• Work to be completed: Copy every line from the records below that holds the word "beside".

• Collected data:
*****
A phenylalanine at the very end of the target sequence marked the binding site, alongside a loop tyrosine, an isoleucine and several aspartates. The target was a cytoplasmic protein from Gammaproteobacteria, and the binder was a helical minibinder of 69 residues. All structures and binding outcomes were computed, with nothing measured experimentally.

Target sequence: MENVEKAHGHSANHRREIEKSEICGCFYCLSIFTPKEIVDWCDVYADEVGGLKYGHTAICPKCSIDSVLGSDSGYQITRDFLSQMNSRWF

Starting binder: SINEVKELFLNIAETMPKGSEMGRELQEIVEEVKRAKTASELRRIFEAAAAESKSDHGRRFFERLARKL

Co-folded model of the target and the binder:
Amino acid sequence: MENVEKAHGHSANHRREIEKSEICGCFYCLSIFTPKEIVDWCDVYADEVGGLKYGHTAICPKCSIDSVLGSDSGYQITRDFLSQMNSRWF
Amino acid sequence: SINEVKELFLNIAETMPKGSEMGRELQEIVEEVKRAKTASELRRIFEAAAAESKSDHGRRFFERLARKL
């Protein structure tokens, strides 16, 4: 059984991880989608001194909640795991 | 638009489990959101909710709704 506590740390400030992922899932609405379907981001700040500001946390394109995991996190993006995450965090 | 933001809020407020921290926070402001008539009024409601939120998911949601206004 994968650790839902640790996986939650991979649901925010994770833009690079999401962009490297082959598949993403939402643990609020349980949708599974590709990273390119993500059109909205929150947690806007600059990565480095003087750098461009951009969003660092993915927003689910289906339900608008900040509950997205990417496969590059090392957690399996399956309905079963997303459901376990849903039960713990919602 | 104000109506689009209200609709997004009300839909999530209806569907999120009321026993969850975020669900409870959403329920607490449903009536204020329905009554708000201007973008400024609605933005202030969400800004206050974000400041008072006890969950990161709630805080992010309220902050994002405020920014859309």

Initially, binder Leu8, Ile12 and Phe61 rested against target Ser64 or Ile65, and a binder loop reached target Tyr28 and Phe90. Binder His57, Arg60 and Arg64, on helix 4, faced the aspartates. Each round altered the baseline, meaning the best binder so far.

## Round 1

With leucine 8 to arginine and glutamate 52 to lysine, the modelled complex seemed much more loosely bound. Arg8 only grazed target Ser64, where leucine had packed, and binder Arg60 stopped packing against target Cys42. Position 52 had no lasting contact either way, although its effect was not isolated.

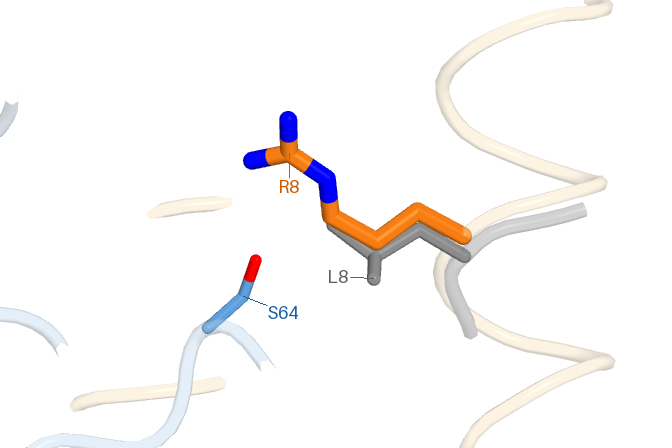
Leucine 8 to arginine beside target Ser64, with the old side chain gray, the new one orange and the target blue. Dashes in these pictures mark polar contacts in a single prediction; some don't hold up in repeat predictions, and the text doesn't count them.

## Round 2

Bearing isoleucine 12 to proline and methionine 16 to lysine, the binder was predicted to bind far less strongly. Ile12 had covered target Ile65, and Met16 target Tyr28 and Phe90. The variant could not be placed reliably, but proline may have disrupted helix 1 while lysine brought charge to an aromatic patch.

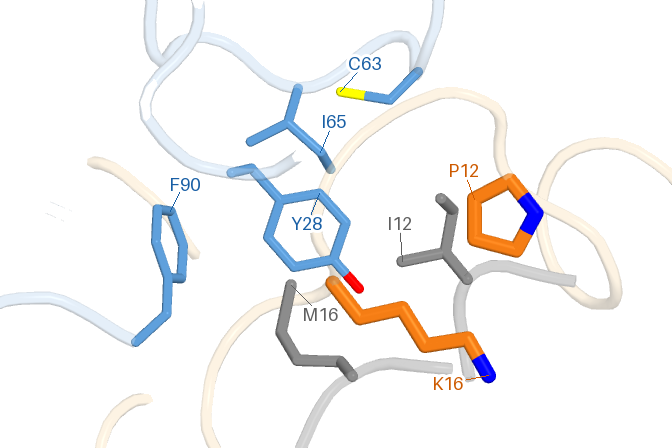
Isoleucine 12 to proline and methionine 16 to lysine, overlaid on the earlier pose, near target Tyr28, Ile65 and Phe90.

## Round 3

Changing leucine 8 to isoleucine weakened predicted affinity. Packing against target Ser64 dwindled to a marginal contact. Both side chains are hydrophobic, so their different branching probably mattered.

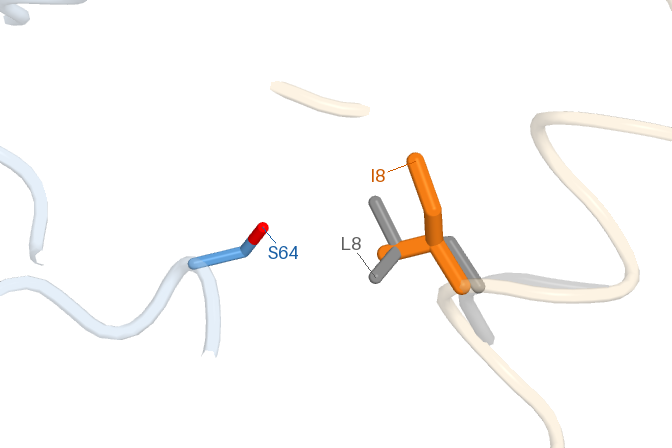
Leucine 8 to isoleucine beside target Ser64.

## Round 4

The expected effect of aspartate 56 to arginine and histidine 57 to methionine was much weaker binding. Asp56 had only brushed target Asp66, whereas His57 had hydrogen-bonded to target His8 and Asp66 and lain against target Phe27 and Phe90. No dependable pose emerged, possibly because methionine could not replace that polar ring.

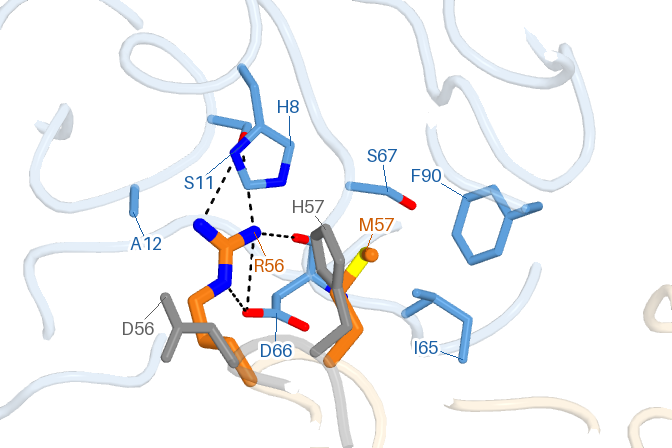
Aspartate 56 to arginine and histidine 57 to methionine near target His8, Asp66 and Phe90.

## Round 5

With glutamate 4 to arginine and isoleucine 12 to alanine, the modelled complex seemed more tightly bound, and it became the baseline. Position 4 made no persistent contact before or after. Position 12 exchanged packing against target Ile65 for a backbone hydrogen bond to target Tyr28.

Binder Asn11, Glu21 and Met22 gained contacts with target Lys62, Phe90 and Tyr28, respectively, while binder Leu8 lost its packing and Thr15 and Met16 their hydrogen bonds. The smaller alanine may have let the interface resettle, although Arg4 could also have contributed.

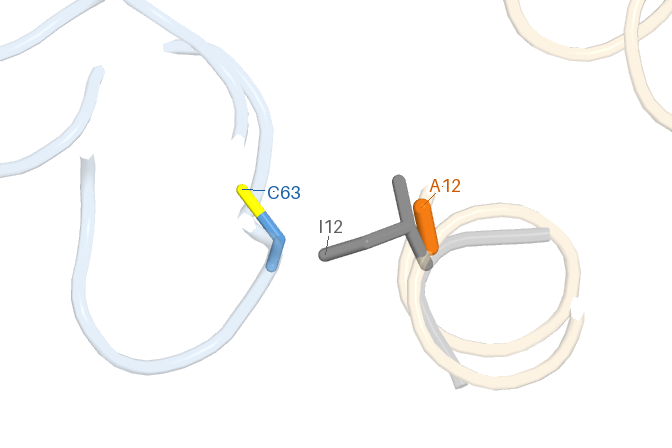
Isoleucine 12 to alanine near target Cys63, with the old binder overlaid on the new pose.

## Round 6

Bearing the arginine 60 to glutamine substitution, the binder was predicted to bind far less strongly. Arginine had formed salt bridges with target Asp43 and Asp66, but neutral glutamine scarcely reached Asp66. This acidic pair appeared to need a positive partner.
*****
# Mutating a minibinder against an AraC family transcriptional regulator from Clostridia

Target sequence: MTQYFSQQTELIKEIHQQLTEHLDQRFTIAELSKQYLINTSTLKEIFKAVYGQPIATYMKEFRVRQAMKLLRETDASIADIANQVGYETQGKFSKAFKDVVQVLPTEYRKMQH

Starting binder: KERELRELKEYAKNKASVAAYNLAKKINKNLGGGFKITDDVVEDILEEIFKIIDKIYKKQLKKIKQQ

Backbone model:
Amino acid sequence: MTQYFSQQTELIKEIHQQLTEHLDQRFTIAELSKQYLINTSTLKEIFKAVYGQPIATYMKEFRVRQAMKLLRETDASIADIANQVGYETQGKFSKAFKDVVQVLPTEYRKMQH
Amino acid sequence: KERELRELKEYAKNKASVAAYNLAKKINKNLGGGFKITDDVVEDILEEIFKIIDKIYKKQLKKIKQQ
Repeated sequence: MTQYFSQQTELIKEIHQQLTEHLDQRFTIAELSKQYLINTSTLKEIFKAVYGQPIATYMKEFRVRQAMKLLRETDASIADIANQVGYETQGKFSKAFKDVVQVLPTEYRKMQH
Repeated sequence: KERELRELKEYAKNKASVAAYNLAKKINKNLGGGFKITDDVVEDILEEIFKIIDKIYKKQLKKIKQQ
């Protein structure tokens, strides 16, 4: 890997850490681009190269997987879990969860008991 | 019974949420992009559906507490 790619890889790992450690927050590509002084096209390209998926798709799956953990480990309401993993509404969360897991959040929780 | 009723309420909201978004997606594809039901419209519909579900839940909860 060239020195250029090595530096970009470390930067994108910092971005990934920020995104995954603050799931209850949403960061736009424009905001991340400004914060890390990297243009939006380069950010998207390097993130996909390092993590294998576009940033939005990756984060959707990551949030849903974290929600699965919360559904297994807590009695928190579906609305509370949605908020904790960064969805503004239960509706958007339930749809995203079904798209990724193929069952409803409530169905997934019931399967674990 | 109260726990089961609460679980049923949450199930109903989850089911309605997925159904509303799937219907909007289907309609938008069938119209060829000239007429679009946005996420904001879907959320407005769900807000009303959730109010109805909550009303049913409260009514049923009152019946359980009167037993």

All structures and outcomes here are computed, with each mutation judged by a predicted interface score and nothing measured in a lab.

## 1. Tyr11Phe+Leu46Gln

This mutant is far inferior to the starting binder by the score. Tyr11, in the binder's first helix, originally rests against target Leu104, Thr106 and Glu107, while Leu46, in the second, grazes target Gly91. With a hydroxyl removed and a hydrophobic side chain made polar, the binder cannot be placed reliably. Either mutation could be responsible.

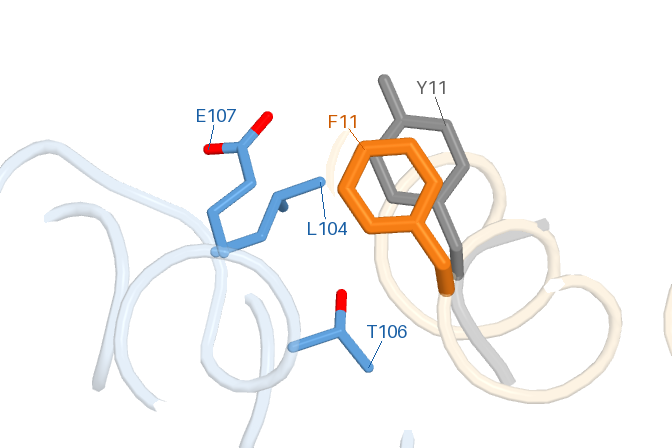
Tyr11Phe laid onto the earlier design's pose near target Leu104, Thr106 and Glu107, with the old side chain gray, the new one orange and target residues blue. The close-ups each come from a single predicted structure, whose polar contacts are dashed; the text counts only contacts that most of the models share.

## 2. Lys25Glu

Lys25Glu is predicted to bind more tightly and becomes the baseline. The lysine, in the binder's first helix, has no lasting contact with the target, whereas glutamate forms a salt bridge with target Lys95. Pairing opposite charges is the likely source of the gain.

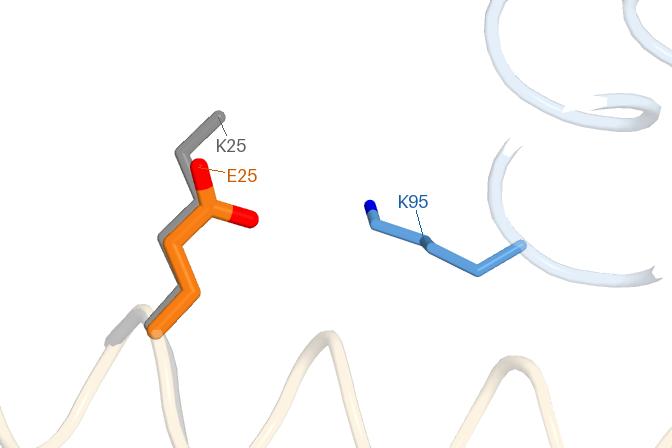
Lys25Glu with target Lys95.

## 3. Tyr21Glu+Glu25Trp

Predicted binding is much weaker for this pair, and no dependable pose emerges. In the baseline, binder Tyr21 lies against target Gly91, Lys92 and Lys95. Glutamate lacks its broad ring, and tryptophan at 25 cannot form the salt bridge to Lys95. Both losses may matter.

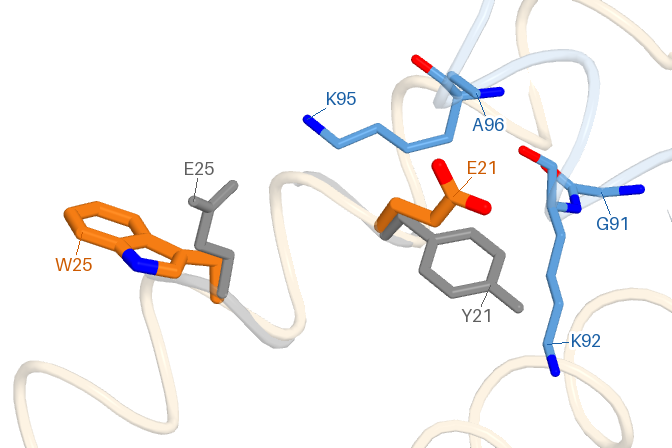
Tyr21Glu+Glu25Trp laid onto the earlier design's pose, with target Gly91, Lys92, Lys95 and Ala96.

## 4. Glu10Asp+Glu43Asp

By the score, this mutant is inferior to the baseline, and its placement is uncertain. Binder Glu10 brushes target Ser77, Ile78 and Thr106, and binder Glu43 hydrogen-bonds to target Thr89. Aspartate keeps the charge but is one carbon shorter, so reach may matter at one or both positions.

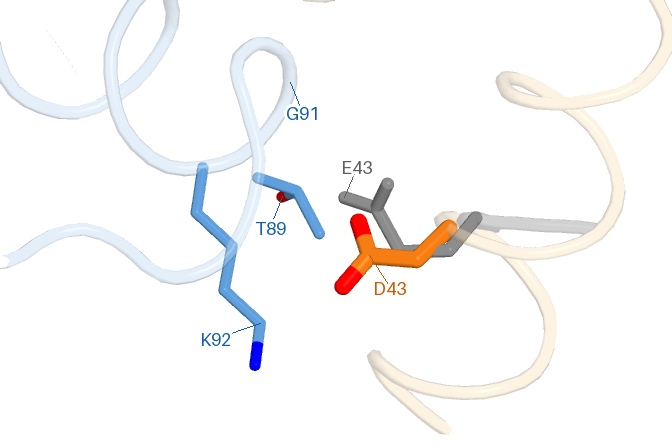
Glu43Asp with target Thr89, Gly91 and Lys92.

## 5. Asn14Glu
*****
• Exercise result:
Leucine 8 to arginine beside target Ser64, with the old side chain gray, the new one orange and the target blue. Dashes in these pictures mark polar contacts in a single prediction; some don't hold up in repeat predictions, and the text doesn't count them.
Leucine 8 to isoleucine beside target Ser64.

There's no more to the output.